Neural circuits controlling visuospatial behaviour - measurement and manipulation

How the nervous system achieves versatility of visuospatial behaviour is a fundamental, yet unresolved, question in neuroscience. We will address this question in the context of neural circuits controlling visual-based orienting behaviour.

For instance, orienting to visual events of interest while ignoring irrelevant distractors is a goal-dependent motor behaviour, yet executed rapidly, accurately and effortlessly.

This proposal is designed to provide a comprehensive investigation of the physiology of orienting-related neurons in the mouse superior colliculus, which act as a shared platform for selectively launching goal-driven and visual-driven movement in Eulerian space.

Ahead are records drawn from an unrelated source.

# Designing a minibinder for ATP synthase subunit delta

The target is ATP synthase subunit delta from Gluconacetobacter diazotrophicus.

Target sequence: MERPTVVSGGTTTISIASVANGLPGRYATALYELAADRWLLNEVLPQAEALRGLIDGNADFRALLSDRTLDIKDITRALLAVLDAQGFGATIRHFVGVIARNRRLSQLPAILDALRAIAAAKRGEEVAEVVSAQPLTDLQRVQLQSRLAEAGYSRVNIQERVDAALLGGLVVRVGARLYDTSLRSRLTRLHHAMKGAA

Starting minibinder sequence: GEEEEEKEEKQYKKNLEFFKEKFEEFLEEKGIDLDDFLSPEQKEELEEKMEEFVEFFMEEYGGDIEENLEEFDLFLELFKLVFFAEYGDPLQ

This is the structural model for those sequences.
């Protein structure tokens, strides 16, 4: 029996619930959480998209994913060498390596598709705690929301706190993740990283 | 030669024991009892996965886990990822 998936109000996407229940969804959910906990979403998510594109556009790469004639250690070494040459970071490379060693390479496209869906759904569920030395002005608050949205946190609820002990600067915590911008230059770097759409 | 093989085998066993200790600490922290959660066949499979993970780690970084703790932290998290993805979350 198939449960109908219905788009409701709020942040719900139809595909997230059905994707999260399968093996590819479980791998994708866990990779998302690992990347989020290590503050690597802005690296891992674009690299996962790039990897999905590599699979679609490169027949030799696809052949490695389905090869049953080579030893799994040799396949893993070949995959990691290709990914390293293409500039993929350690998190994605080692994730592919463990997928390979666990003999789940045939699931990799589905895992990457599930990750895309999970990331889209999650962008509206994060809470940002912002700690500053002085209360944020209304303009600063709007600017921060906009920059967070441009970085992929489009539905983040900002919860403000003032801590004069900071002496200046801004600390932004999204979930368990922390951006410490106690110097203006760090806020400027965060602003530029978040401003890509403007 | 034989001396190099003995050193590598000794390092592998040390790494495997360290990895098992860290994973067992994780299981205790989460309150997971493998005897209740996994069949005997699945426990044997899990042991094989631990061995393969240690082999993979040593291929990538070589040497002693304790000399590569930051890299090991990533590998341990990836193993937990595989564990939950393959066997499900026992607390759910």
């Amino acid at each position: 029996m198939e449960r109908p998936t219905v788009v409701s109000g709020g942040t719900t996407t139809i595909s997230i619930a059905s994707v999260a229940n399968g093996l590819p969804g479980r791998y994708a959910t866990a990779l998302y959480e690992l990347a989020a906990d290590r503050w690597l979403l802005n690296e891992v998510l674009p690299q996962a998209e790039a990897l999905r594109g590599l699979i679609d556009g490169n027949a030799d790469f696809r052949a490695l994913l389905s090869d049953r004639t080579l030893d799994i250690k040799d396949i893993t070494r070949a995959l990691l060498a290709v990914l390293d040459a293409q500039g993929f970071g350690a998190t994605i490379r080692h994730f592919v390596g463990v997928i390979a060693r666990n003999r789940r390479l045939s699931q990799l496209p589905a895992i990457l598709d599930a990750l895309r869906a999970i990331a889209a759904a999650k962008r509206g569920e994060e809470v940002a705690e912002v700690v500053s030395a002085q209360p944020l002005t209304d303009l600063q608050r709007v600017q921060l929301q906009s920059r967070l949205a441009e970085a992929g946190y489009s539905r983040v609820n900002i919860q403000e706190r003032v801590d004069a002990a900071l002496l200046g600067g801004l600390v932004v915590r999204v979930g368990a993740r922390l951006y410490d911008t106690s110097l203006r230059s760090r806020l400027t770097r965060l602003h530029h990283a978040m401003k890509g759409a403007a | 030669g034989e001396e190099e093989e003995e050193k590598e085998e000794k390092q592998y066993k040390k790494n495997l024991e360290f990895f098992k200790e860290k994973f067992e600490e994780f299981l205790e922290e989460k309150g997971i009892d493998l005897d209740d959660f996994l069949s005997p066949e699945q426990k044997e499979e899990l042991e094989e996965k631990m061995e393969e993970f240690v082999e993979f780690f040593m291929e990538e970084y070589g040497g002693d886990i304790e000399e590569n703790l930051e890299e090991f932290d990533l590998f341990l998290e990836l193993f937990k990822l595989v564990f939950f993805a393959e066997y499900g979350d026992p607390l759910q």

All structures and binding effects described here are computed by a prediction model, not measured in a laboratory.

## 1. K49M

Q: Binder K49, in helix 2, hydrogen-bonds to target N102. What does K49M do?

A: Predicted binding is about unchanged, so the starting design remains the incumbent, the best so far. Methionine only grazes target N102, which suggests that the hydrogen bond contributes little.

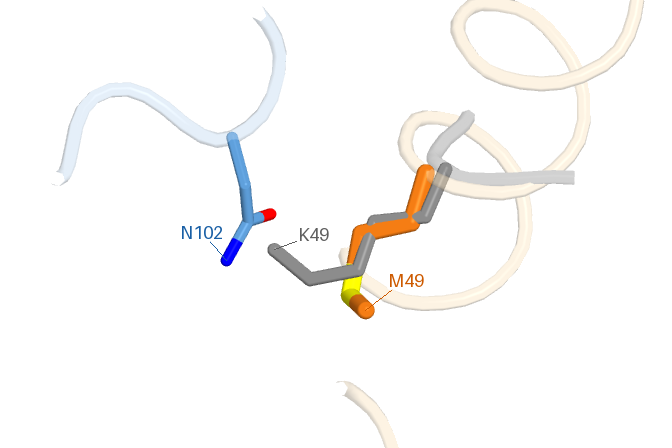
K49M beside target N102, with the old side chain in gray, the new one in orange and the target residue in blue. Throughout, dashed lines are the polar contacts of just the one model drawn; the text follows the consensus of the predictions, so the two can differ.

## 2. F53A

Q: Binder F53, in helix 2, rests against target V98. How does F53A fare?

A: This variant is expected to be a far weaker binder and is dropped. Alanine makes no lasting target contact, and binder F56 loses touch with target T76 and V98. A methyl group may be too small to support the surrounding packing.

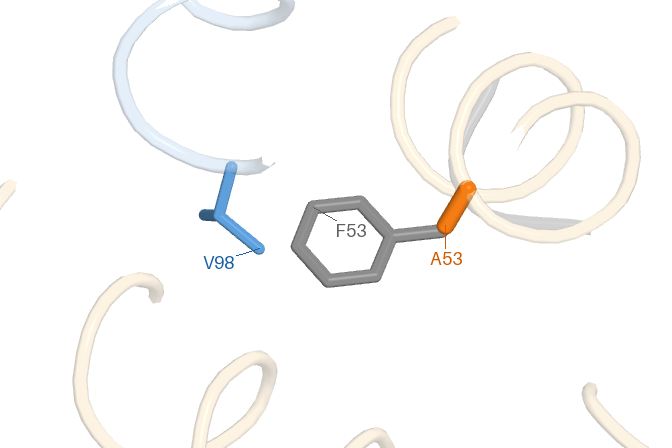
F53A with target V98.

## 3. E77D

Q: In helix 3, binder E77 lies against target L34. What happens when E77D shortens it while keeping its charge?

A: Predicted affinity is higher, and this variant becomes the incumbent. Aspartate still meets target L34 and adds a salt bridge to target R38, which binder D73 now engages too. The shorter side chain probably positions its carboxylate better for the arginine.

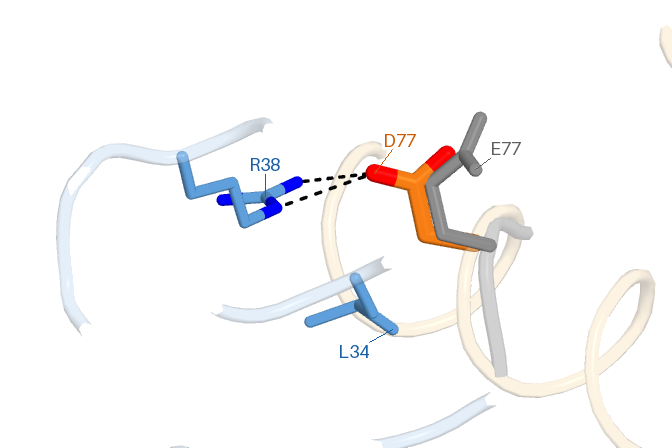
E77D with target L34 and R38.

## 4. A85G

It capitalises on our recent studies on their organisation, which represent a conceptual shift that places local circuit function in the midbrain necessary for the allocation of visual attention.

Our objectives are: (1) to reveal how retinal and frontocortical inputs are hardwired to cooperate or compete for access of orienting neurons; (2) to selectively monitor their activity and functional impact during a visual-based ´pursuit/ignore´ assay; and (3) to evaluate the causal changes in activity and behaviour during silencing of upstream frontal networks.

We will achieve these aims by using viral-based methods, electrophysiology, optogenetics, computation, behaviour and methodologies pioneered by our team. Results from this proposal will update our current views on the principles linking vision to action.